◆ Activity
Your answer is the listing, printed exactly as given.

++++

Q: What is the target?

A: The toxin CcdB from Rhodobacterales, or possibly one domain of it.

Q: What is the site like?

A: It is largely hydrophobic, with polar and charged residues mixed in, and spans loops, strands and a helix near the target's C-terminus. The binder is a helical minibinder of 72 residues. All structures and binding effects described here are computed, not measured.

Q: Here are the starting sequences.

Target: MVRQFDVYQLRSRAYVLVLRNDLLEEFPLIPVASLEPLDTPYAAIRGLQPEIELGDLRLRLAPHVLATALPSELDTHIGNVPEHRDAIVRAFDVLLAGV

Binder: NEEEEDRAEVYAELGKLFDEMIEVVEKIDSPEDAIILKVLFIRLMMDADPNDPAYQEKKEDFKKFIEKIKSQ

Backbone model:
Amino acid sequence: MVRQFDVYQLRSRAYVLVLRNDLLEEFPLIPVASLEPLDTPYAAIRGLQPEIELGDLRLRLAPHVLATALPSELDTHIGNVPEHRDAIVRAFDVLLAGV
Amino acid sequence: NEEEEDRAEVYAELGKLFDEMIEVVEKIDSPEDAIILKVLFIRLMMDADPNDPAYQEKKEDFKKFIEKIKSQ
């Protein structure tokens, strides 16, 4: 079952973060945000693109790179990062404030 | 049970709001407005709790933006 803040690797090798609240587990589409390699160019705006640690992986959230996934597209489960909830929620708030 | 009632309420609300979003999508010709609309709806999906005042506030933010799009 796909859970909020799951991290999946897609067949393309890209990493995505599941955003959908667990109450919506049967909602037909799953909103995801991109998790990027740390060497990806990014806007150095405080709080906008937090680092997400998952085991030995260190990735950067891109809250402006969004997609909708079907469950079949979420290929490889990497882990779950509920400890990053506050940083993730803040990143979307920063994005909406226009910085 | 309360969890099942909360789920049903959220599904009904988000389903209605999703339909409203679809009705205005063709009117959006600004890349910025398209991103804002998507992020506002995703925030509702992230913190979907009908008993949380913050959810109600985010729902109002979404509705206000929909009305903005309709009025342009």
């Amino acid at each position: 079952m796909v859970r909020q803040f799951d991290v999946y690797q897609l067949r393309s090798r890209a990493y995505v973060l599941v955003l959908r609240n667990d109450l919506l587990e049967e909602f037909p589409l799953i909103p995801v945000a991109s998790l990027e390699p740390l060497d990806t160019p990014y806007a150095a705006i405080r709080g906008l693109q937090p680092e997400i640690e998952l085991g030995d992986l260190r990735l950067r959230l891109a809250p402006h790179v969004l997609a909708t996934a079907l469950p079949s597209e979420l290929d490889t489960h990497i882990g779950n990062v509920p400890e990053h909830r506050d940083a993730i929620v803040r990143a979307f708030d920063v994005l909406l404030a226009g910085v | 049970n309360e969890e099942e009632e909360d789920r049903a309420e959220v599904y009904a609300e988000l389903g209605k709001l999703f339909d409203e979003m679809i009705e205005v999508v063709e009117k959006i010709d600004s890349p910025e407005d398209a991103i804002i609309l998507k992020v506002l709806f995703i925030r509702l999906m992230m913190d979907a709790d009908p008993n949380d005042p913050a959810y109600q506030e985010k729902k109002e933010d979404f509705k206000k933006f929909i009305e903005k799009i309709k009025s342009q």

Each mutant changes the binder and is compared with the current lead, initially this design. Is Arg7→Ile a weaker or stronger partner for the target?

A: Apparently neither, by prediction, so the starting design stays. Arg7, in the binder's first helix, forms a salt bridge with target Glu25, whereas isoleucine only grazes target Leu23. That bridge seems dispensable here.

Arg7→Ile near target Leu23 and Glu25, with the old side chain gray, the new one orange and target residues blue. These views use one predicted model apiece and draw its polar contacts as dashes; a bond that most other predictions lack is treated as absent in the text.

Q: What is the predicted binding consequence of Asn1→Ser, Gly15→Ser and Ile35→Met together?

++++

◆ Answer for this exercise
Q: What is the target?

A: The toxin CcdB from Rhodobacterales, or possibly one domain of it.

Q: What is the site like?

A: It is largely hydrophobic, with polar and charged residues mixed in, and spans loops, strands and a helix near the target's C-terminus. The binder is a helical minibinder of 72 residues. All structures and binding effects described here are computed, not measured.

Q: Here are the starting sequences.

Target: MVRQFDVYQLRSRAYVLVLRNDLLEEFPLIPVASLEPLDTPYAAIRGLQPEIELGDLRLRLAPHVLATALPSELDTHIGNVPEHRDAIVRAFDVLLAGV

Binder: NEEEEDRAEVYAELGKLFDEMIEVVEKIDSPEDAIILKVLFIRLMMDADPNDPAYQEKKEDFKKFIEKIKSQ

Backbone model:
Amino acid sequence: MVRQFDVYQLRSRAYVLVLRNDLLEEFPLIPVASLEPLDTPYAAIRGLQPEIELGDLRLRLAPHVLATALPSELDTHIGNVPEHRDAIVRAFDVLLAGV
Amino acid sequence: NEEEEDRAEVYAELGKLFDEMIEVVEKIDSPEDAIILKVLFIRLMMDADPNDPAYQEKKEDFKKFIEKIKSQ
């Protein structure tokens, strides 16, 4: 079952973060945000693109790179990062404030 | 049970709001407005709790933006 803040690797090798609240587990589409390699160019705006640690992986959230996934597209489960909830929620708030 | 009632309420609300979003999508010709609309709806999906005042506030933010799009 796909859970909020799951991290999946897609067949393309890209990493995505599941955003959908667990109450919506049967909602037909799953909103995801991109998790990027740390060497990806990014806007150095405080709080906008937090680092997400998952085991030995260190990735950067891109809250402006969004997609909708079907469950079949979420290929490889990497882990779950509920400890990053506050940083993730803040990143979307920063994005909406226009910085 | 309360969890099942909360789920049903959220599904009904988000389903209605999703339909409203679809009705205005063709009117959006600004890349910025398209991103804002998507992020506002995703925030509702992230913190979907009908008993949380913050959810109600985010729902109002979404509705206000929909009305903005309709009025342009």
């Amino acid at each position: 079952m796909v859970r909020q803040f799951d991290v999946y690797q897609l067949r393309s090798r890209a990493y995505v973060l599941v955003l959908r609240n667990d109450l919506l587990e049967e909602f037909p589409l799953i909103p995801v945000a991109s998790l990027e390699p740390l060497d990806t160019p990014y806007a150095a705006i405080r709080g906008l693109q937090p680092e997400i640690e998952l085991g030995d992986l260190r990735l950067r959230l891109a809250p402006h790179v969004l997609a909708t996934a079907l469950p079949s597209e979420l290929d490889t489960h990497i882990g779950n990062v509920p400890e990053h909830r506050d940083a993730i929620v803040r990143a979307f708030d920063v994005l909406l404030a226009g910085v | 049970n309360e969890e099942e009632e909360d789920r049903a309420e959220v599904y009904a609300e988000l389903g209605k709001l999703f339909d409203e979003m679809i009705e205005v999508v063709e009117k959006i010709d600004s890349p910025e407005d398209a991103i804002i609309l998507k992020v506002l709806f995703i925030r509702l999906m992230m913190d979907a709790d009908p008993n949380d005042p913050a959810y109600q506030e985010k729902k109002e933010d979404f509705k206000k933006f929909i009305e903005k799009i309709k009025s342009q």

Each mutant changes the binder and is compared with the current lead, initially this design. Is Arg7→Ile a weaker or stronger partner for the target?

A: Apparently neither, by prediction, so the starting design stays. Arg7, in the binder's first helix, forms a salt bridge with target Glu25, whereas isoleucine only grazes target Leu23. That bridge seems dispensable here.

Arg7→Ile near target Leu23 and Glu25, with the old side chain gray, the new one orange and target residues blue. These views use one predicted model apiece and draw its polar contacts as dashes; a bond that most other predictions lack is treated as absent in the text.

Q: What is the predicted binding consequence of Asn1→Ser, Gly15→Ser and Ile35→Met together?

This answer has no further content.